October 30

What was advertised in a colonial American newspaper 250 years ago today?

Oct 30 - 10:30:1767 South-Carolina and American General Gazette
South-Carolina and American General Gazette (October 30, 1767).

“Ravens Duck, German Stripes, Holland Shirting.”

It may appear that I have made an error in posting the image of today’s advertisement, but that is not the case. Rather than rotate it ninety degrees counterclockwise to make it easier to read, I have instead chosen to retain its original orientation from the October 30, 1767, edition of the South-Carolina and American General Gazette. A closer look at E. Pierce’s advertisement for “GERMAN Osnaburghs” and other textiles reveals important lessons about both eighteenth-century printing practices and modern remediation projects.

Pierce’s advertisement appeared on the fifth page of the October 30 issue. Although most issues of eighteenth-century newspapers consisted of only four pages (a single broadsheet printed on both sides and folded in half), sometimes printers issued a two-page supplement when they had sufficient news and advertising. Robert Wells took that approach with this issue, though he did not include a masthead that denoted a supplement. Instead, he continued the consecutive page numbering of the issue, indicating that he conceived of the contents of the extra sheet coming after the news and advertising from the standard issue. If the additional sheet had been tucked into the broadsheet to form the third and fourth pages of a six-page issue (which was quite likely, especially considering the lack of a masthead designating a supplemental issue), the page numbers did not match that format. The pages for the broadsheet ran from 213 to 216. The pages on the half sheet were 217 and 218, indicating Wells thought of them as coming after the other content. Otherwise, they would have been pages 215 and 216, the numbers associated with the third and fourth pages of the six-page issue. The numbering suggests that Wells may not have initially intended to issue a six-page issue but instead made that decision only after some of the sheets had been printed.
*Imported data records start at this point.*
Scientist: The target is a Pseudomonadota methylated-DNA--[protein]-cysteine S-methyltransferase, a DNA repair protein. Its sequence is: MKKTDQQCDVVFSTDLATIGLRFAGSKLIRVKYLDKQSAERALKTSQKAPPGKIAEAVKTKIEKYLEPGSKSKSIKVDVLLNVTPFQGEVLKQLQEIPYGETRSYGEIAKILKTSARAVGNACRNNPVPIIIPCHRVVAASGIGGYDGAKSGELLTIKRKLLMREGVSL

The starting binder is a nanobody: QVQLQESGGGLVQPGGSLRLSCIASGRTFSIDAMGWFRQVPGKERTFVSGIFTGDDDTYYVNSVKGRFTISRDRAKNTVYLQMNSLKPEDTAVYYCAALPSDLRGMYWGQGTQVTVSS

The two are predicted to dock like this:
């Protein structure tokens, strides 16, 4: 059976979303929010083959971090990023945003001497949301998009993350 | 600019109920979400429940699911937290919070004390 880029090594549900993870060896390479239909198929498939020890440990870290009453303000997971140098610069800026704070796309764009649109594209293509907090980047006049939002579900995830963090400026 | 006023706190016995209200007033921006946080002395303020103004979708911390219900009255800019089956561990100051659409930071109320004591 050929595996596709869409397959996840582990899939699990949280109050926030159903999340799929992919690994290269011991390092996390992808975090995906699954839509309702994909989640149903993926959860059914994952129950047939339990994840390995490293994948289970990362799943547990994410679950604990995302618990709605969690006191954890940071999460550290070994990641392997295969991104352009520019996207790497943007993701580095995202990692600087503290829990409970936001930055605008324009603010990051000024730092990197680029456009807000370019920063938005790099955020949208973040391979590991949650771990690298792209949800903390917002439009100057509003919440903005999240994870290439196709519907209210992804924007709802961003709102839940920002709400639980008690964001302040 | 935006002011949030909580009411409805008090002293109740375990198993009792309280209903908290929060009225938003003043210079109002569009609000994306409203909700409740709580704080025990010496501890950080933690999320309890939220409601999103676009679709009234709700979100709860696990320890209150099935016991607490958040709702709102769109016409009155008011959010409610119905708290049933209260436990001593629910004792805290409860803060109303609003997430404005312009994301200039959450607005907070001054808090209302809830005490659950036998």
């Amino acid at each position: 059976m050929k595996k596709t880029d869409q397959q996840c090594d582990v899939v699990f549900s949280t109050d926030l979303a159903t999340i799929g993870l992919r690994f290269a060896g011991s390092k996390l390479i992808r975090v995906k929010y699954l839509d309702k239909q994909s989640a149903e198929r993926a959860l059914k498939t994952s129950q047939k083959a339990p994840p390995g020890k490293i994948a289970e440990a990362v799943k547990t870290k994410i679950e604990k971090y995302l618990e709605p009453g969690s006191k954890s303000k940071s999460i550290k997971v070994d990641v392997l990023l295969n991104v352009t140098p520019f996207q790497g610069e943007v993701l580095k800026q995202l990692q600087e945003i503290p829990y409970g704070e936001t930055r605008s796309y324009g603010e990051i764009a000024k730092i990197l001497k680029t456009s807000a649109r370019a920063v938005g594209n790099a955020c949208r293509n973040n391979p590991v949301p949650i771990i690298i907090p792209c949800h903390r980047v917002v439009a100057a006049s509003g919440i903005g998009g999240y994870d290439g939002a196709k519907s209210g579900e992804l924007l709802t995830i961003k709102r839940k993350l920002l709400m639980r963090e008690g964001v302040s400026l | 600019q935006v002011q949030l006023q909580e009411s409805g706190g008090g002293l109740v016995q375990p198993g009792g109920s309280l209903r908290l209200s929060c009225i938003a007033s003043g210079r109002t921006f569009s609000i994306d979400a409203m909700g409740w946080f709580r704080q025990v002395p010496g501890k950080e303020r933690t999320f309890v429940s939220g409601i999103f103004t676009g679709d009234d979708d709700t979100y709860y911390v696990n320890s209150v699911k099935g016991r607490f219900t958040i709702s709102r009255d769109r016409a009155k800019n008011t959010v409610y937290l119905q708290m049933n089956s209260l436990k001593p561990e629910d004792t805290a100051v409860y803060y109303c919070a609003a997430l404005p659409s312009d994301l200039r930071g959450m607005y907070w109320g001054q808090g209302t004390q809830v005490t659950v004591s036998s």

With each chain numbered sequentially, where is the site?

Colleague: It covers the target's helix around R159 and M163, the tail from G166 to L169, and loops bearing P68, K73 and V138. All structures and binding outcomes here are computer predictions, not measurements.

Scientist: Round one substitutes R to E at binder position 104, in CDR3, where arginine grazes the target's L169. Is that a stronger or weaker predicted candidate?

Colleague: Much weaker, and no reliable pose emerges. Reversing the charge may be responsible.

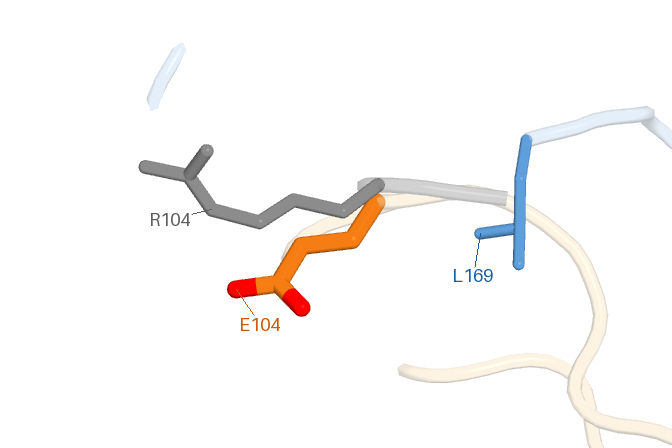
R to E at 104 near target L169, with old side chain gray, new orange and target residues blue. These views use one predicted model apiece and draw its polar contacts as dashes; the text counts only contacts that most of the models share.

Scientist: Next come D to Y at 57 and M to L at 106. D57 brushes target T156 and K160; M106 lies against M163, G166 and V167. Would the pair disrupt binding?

Oct 30 - South-Carolina and American General Gazette Page 5
South-Carolina and American General Gazette (October 30, 1767).
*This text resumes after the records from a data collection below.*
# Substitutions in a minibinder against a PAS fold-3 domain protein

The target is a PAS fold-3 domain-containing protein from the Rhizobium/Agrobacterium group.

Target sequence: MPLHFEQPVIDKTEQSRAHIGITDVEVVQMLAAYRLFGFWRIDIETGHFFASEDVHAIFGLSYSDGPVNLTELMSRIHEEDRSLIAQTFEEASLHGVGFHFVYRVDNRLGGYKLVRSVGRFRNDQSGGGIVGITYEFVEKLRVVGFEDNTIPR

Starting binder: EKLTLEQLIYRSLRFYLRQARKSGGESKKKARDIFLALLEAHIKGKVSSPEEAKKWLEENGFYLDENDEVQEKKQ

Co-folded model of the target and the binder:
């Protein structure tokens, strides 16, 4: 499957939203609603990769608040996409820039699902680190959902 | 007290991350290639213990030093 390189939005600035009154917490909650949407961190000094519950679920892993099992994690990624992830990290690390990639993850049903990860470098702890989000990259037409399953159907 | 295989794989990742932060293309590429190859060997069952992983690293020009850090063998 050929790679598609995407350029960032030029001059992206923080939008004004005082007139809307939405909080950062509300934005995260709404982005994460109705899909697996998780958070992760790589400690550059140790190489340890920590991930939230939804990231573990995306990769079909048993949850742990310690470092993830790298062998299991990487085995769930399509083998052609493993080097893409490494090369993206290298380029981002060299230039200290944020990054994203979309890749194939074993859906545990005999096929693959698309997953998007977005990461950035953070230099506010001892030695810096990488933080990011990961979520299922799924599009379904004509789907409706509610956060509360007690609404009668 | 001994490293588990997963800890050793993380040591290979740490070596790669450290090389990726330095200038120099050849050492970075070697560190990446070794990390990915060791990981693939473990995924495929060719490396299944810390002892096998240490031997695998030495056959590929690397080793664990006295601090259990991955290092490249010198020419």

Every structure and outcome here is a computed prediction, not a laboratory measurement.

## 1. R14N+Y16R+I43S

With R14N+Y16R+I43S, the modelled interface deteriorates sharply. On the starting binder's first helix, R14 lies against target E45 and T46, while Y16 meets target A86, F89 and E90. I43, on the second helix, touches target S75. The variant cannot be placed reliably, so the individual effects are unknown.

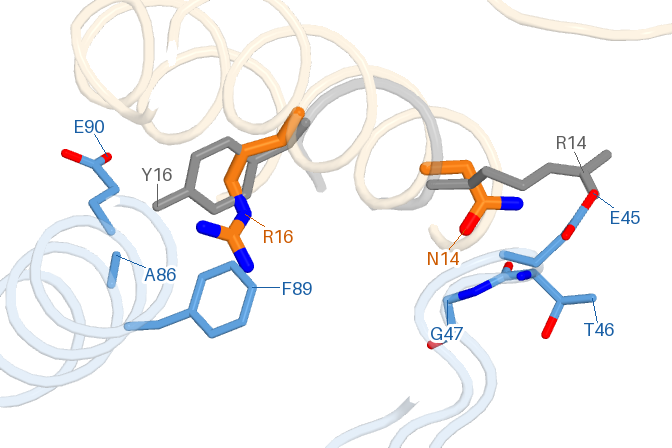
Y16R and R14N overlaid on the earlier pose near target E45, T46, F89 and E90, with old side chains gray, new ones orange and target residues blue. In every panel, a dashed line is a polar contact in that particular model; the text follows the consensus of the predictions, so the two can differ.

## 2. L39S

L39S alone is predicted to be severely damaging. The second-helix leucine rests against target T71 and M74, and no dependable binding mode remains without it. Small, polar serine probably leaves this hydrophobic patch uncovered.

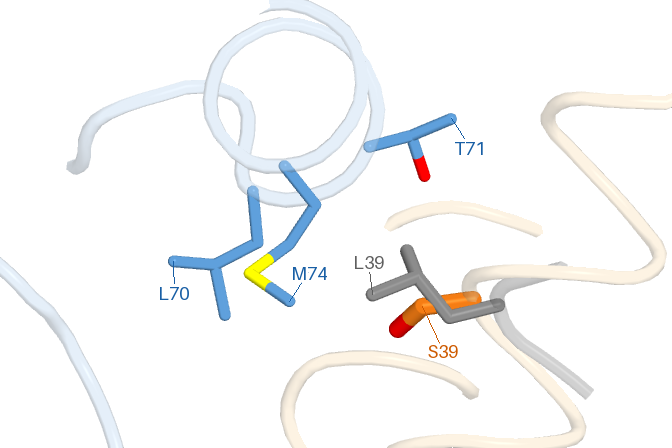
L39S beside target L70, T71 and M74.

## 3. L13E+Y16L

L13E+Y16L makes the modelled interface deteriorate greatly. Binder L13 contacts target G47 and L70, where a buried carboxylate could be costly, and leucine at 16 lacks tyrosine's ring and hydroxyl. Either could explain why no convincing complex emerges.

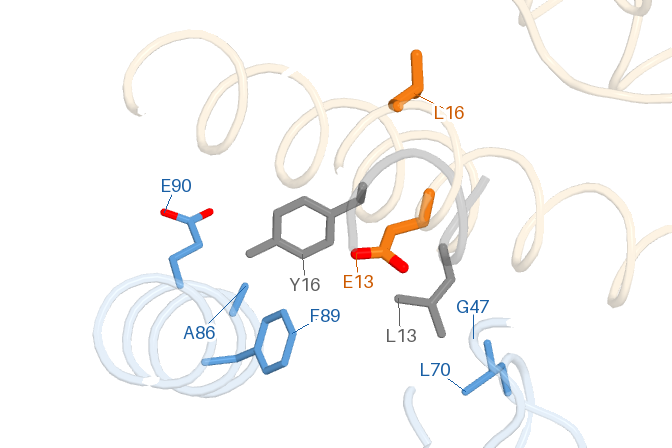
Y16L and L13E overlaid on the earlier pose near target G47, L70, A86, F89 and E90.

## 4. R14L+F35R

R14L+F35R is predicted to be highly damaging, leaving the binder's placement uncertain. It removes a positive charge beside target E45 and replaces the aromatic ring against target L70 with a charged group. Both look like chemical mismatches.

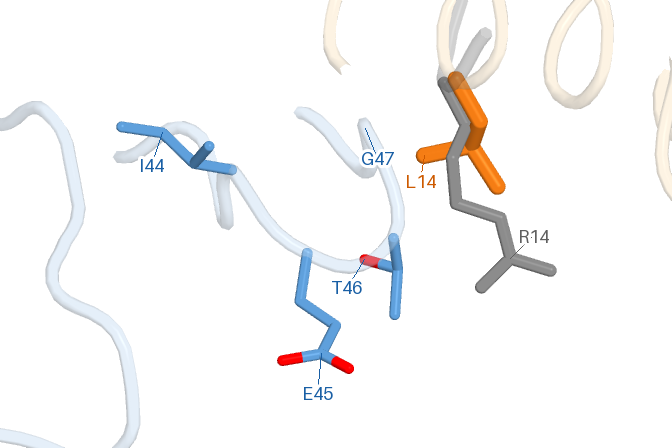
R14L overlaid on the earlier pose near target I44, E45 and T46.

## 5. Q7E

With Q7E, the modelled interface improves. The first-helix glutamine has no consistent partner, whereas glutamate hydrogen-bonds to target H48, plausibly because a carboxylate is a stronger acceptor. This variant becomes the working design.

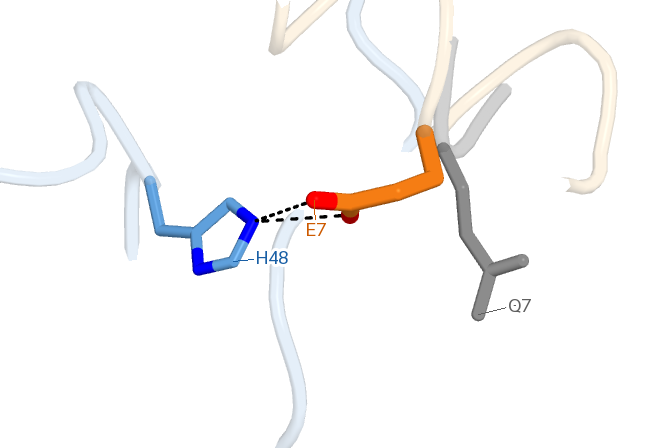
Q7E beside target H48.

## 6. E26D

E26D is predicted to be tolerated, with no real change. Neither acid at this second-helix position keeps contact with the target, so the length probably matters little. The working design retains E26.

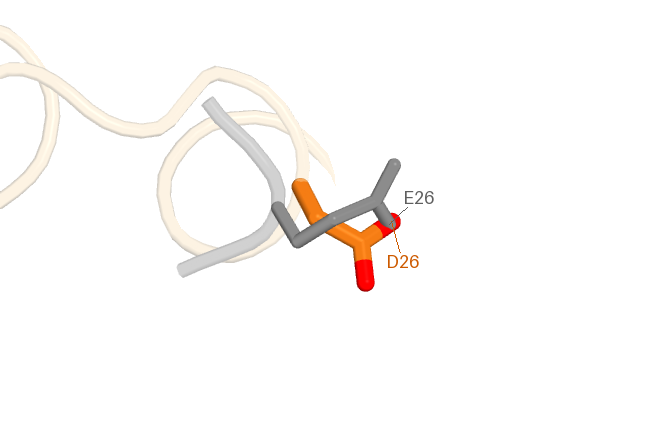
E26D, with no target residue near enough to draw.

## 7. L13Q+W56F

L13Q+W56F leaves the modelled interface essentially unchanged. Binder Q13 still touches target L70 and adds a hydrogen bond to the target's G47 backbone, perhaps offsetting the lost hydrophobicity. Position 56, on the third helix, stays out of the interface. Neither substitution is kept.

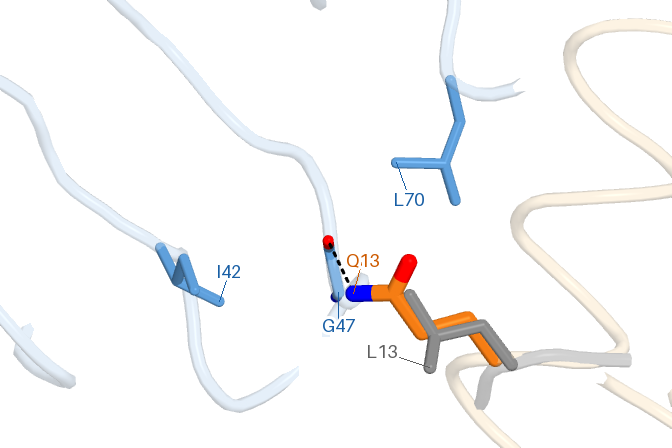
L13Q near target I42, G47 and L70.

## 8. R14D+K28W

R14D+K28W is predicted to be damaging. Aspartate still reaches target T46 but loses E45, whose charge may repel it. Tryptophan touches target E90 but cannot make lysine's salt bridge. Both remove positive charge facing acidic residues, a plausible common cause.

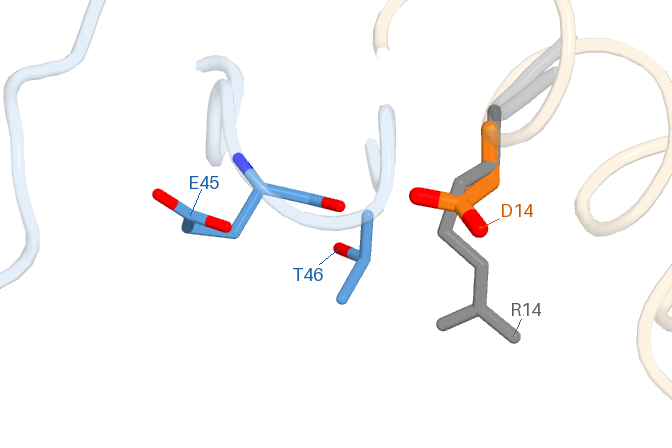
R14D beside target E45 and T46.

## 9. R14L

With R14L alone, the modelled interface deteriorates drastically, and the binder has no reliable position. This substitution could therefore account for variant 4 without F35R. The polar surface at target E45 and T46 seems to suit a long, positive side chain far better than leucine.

Yet this does not explain the odd orientation of Pierce’s advertisement. In order to fit as much content as possible on the pages of the additional sheet, Wells rotated several advertisements to print in short columns that ran perpendicular to the three columns that ran from the top to bottom of the page. Given the scarcity of paper, this also resulted in maximum efficiency in using his resources.

That being the case, it would be helpful to know more about the dimensions of the extra sheet. From the digitized images of the newspaper, the extra sheet appears to be a different size than the standard issue. The broadsheet featured four columns of text, while the additional pages had only three and the narrow column of rotated advertisements. When printing the images on each page on office paper (once again remediating them to 8.5 x 11 inches), the type on the extra sheet appears much larger than the type from the broadsheet, though it all would have been the same type of a consistent size throughout the entire issue read by colonists in the eighteenth-century. Both the digitized images and hard copies of those images hide the original dimensions of the pages of the original newspaper. That aspect of the materiality of the text has been lost because the database that includes these images does not provide sufficient metadata about the size of each page. As an historian with significant experience investigating these sorts of discrepancies, I realize that if I want to learn more about the dimensions of the original broadsheet and additional sheet, which in turn will tell me more about newspaper production in colonial South Carolina, that I must consult an original copy of the newspaper.

Digitization of eighteenth-century newspapers is wonderful for delivering content. The process makes historical sources much more widely accessible to scholars and the general public. The Adverts 250 Project is possible because of digitization. Yet digitization, especially digitization without extensive metadata, only produces surrogates for the original sources, sometimes hiding certain aspects (such as the size of the page or type of paper) even while revealing others (the contents). Robert Wells found it necessary to print two extra pages to accompany the October 30, 1767, edition of the South-Carolina and American General Gazette. The digitized images, however, obscure elements of the printing process and the actual appearance of the newspapers that subscribers and other readers encountered in the eighteenth century.